Earlier this year, Dr. Jeffrey Conn, Director of the Vanderbilt Center for Neuroscience Drug Discovery, was presented an award by PhRMA at the Research and Hope Awards in Washington D.C. for his and his team’s efforts in research that discovered new approaches to the treatment of schizophrenia and major depression.
Every year, PhRMA hosts these awards to recognize the efforts of people that have made advances in various aspects of healthcare. At the Oct. 10th conference this year, the focus was on mental health and wellness.
“I was just really thrilled and honored because this is an unusual award as it is across the board,” Conn said.
Conn was the winner of the Excellence in Academic Research Award. This award was especially meaningful to Conn as PhRMA awarded him with his first grant to pursue research 30 years ago.
“I have always had a very strong appreciation for what they do and they have done a lot of good work in supporting research and they had a huge impact on my career so to see things kinda come full circle was really gratifying,” Conn said.
Conn’s research lead to the development of a new treatment for people with schizophrenia that works differently from current medication, which he said only treats the commonly recognized symptoms of the disease, such as hallucinations, delusions and paranoia. Conn’s treatment targets the other symptoms he says are not currently targeted by any medication, such as social withdrawal, lack of motivation and inability to experience pleasure as well as deficits in working memory and executive functions required to navigate daily life. This new treatment is expected to help some of the 30 percent of patients that current medications have no effect on.
Along with schizophrenia, this new discovery is also being used in the development of new treatments for major depression by targeting the cognitive impairment that is also present in these patients.
“Even major depression has a major component of cognitive impairment and it becomes this cycle so that if the person is experiencing major depression and due to whatever endogenous state their body [is in] and traumatic life events and stress [they experienced], that begins to impair their ability to function cognitively and then that cognitive impairment worsens the depression,” Conn said.
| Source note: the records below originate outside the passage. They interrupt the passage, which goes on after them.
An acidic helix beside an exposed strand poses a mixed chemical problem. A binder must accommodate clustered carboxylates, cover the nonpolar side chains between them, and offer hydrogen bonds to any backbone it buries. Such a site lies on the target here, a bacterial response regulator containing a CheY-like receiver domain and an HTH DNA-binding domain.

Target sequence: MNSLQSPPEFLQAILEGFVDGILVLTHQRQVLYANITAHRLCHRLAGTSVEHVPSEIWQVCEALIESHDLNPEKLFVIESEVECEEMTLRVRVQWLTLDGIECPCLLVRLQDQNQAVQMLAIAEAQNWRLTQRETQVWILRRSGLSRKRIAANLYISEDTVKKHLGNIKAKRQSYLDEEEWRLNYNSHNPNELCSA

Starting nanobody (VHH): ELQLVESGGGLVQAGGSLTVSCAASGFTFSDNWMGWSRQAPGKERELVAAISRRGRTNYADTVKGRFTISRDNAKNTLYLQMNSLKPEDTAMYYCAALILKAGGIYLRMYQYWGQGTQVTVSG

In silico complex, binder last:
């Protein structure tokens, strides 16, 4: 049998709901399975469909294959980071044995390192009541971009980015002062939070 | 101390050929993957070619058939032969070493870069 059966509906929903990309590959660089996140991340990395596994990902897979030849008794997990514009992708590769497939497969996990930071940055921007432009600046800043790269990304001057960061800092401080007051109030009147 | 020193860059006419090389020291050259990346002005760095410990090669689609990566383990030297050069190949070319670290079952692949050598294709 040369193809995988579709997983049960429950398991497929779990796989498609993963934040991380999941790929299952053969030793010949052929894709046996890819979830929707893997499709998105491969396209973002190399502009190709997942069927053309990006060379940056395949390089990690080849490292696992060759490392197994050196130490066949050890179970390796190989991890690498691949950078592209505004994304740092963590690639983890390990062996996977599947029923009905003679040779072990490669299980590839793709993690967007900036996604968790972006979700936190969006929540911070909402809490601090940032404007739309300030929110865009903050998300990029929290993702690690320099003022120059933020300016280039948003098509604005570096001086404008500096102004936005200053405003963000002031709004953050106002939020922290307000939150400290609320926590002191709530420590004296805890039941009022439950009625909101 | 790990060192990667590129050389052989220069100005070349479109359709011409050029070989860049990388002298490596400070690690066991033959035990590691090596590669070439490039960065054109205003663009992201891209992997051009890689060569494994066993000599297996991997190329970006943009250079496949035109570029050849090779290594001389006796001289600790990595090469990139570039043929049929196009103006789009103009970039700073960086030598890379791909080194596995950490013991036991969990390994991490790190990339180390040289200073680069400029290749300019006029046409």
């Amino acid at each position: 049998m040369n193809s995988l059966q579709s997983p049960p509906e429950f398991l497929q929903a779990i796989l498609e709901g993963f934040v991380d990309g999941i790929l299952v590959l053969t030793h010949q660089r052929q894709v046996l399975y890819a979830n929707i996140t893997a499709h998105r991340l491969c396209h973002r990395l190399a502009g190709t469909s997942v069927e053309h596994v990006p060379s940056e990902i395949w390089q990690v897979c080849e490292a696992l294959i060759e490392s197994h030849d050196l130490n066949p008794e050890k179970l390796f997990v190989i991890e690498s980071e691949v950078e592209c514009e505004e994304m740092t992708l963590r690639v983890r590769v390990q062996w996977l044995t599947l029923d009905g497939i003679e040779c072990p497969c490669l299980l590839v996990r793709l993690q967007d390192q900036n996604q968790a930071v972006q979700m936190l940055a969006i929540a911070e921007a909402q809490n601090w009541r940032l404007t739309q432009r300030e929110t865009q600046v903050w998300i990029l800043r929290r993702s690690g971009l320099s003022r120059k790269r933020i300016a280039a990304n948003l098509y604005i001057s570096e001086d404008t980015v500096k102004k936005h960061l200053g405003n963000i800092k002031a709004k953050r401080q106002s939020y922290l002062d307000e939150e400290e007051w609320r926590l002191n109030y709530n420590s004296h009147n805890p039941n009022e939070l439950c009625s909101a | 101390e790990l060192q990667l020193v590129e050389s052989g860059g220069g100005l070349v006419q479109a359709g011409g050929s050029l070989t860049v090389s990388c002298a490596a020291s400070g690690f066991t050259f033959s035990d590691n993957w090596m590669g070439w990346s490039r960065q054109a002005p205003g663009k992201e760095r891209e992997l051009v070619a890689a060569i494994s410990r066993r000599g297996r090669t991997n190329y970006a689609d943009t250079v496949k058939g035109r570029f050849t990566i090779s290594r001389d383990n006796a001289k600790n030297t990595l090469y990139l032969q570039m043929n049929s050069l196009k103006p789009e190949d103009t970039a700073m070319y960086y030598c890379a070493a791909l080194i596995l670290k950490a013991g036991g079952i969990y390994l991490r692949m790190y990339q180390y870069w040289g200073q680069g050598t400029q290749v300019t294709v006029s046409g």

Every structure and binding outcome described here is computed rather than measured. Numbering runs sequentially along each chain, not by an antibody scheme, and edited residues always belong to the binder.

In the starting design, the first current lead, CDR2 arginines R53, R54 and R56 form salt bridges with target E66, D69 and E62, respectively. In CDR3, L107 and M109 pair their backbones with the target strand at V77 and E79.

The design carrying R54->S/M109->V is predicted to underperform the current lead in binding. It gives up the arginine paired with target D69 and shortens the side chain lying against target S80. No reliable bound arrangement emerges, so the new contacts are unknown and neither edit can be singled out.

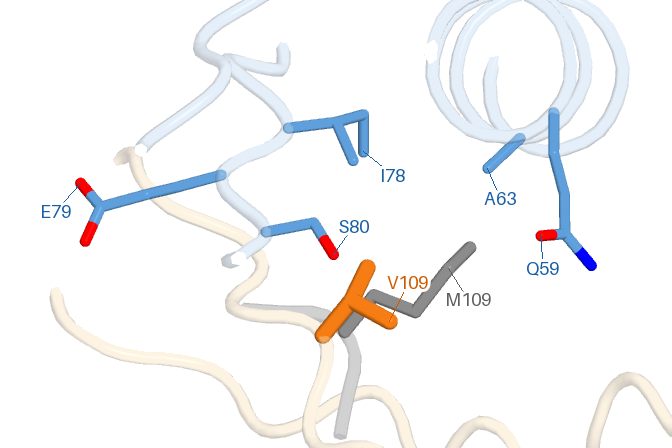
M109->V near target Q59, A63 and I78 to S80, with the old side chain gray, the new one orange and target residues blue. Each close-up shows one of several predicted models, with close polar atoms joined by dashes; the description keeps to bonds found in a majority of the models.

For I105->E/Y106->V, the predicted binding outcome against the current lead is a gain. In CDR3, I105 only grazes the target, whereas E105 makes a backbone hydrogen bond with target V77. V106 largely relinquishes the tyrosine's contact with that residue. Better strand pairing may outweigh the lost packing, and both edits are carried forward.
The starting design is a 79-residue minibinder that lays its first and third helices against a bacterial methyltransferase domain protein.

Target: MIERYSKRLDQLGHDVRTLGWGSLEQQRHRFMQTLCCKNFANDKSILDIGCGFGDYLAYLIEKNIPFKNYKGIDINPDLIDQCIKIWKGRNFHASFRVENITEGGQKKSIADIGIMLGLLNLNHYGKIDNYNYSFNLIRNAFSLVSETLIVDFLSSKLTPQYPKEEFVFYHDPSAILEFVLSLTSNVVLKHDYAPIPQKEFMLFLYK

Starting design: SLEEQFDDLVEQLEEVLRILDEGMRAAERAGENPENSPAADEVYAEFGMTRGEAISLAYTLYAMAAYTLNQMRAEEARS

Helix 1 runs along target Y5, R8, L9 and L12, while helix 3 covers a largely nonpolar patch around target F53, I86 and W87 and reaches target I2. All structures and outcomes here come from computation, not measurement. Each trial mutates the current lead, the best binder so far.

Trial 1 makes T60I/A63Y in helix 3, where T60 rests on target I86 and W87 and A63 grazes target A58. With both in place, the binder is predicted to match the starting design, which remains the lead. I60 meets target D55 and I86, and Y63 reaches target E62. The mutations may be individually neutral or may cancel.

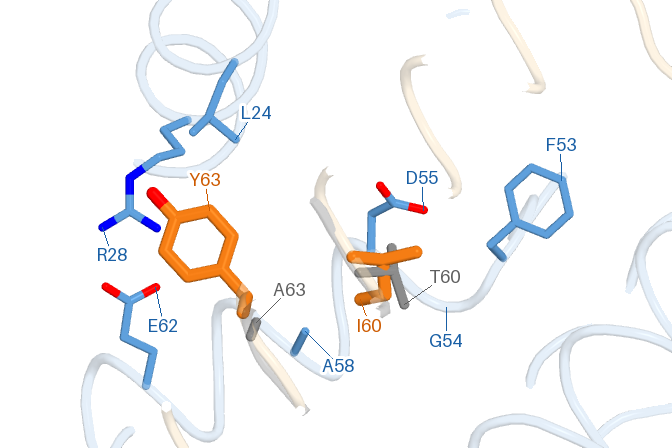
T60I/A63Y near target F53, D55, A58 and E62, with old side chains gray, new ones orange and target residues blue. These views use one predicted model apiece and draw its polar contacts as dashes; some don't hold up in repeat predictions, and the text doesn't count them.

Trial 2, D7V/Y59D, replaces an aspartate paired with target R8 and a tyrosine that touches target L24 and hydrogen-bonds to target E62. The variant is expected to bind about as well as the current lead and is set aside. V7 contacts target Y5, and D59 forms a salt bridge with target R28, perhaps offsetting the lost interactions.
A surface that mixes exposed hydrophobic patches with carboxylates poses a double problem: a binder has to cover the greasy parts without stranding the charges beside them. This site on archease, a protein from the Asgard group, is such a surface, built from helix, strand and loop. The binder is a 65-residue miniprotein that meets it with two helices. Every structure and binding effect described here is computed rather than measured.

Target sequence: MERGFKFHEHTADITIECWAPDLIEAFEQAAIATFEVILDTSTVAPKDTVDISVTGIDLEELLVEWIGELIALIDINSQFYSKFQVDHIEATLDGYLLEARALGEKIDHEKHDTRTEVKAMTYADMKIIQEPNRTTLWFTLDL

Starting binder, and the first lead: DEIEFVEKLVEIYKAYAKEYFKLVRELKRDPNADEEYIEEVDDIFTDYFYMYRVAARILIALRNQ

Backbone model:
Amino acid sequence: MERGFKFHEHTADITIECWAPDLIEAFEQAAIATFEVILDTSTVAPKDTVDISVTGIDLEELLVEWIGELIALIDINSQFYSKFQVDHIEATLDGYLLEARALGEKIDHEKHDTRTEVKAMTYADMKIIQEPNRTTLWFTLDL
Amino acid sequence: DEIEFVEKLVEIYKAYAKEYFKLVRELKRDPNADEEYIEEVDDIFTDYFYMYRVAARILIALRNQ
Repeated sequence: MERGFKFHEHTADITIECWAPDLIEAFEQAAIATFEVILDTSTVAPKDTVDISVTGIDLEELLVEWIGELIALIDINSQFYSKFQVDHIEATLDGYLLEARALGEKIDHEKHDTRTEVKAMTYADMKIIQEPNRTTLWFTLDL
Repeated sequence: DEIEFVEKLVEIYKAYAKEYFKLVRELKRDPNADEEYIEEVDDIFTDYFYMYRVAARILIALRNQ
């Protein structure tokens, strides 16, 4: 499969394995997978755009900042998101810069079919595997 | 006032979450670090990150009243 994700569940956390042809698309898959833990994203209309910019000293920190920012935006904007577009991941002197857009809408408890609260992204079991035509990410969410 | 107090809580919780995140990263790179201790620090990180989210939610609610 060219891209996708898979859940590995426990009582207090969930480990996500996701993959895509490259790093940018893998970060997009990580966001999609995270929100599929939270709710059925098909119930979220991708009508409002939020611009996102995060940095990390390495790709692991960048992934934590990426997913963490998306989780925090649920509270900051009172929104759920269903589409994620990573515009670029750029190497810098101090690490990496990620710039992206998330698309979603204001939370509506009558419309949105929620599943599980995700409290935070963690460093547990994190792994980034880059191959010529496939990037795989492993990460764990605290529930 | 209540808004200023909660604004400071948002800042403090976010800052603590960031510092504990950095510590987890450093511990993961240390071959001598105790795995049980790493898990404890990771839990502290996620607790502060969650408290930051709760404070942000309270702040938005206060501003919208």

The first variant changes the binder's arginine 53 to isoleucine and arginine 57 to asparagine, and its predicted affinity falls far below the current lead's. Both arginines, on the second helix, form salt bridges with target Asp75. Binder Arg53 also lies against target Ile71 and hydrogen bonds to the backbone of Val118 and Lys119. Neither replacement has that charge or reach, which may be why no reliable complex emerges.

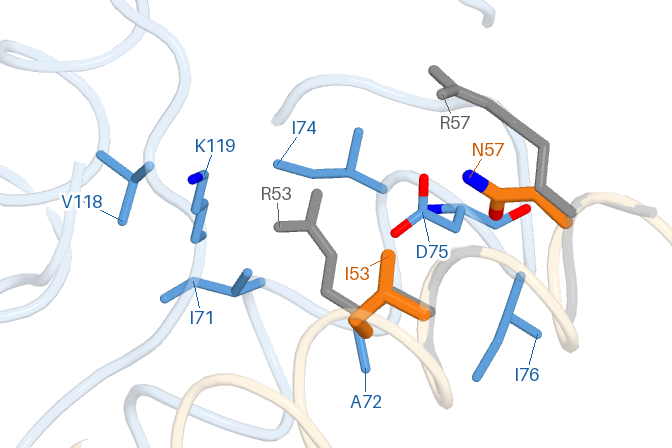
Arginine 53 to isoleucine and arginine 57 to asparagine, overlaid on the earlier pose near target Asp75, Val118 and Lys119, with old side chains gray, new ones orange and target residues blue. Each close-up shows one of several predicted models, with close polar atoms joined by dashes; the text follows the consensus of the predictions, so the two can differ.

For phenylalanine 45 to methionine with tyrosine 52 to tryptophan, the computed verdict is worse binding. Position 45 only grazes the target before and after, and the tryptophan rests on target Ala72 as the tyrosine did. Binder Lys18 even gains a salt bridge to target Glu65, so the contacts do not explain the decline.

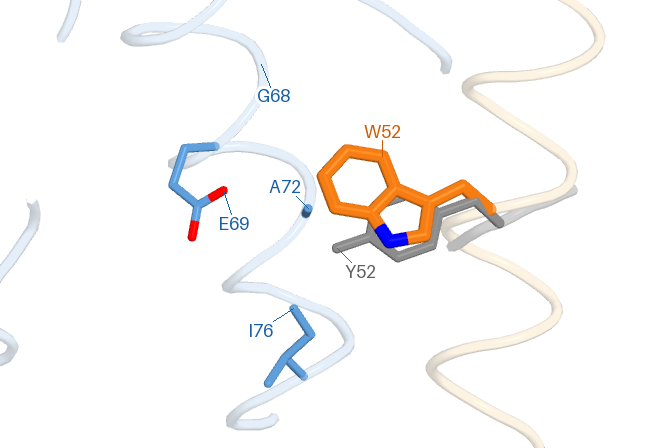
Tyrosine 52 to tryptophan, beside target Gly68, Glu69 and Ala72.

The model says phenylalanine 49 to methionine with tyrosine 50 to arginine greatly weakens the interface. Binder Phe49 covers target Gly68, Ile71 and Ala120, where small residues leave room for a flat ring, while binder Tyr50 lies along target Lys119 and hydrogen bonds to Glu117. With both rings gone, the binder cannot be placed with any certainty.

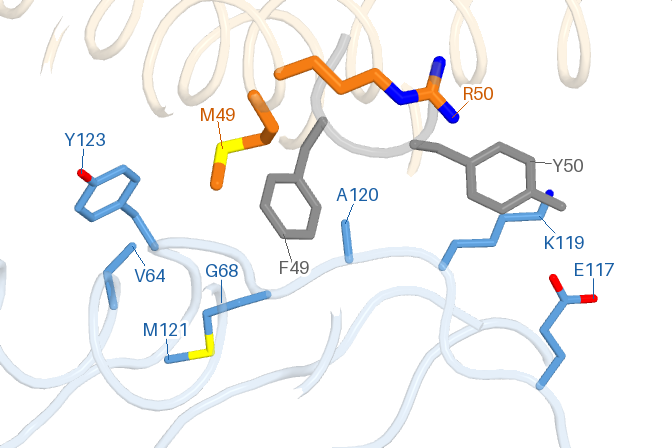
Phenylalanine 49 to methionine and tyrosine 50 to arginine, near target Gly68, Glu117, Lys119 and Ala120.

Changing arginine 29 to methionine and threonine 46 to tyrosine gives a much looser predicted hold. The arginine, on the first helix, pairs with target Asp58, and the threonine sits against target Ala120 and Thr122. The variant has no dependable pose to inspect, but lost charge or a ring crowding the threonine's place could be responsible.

In conjunction with this project, Conn and his team are also working on a drug that can provide rapid benefits to those suffering from major depression as opposed to current antidepressants that can take up to 8 weeks to provide benefits and may not even have an effect on some patients.
Aside from the treatment of people with schizophrenia and those with major depression, this new breakthrough could also be used in the treatment for Parkinson’s and Alzheimer’s disease.
“We think those cognitive functions that are important [to understanding] the cognitive disturbances of schizophrenia are also really important for Alzheimer’s disease and other degenerative disorders where there are cognitive impairments,” Conn said.
Furthermore, Conn said the discovery might also be used in the treatment of other illnesses where cognitive function is impaired, such as Rett’s syndrome or autistic spectrum disorders. However, these potential impacts have yet to evaluated.
In the future, Conn hopes to apply this discovery to treatments of various mental illness in adults and children alike.
“Schizophrenia has been the first indication for us [that this works] and give hope that once these drugs are fully evaluated clinically that they can be tested in these other disorders as well,” Conn said.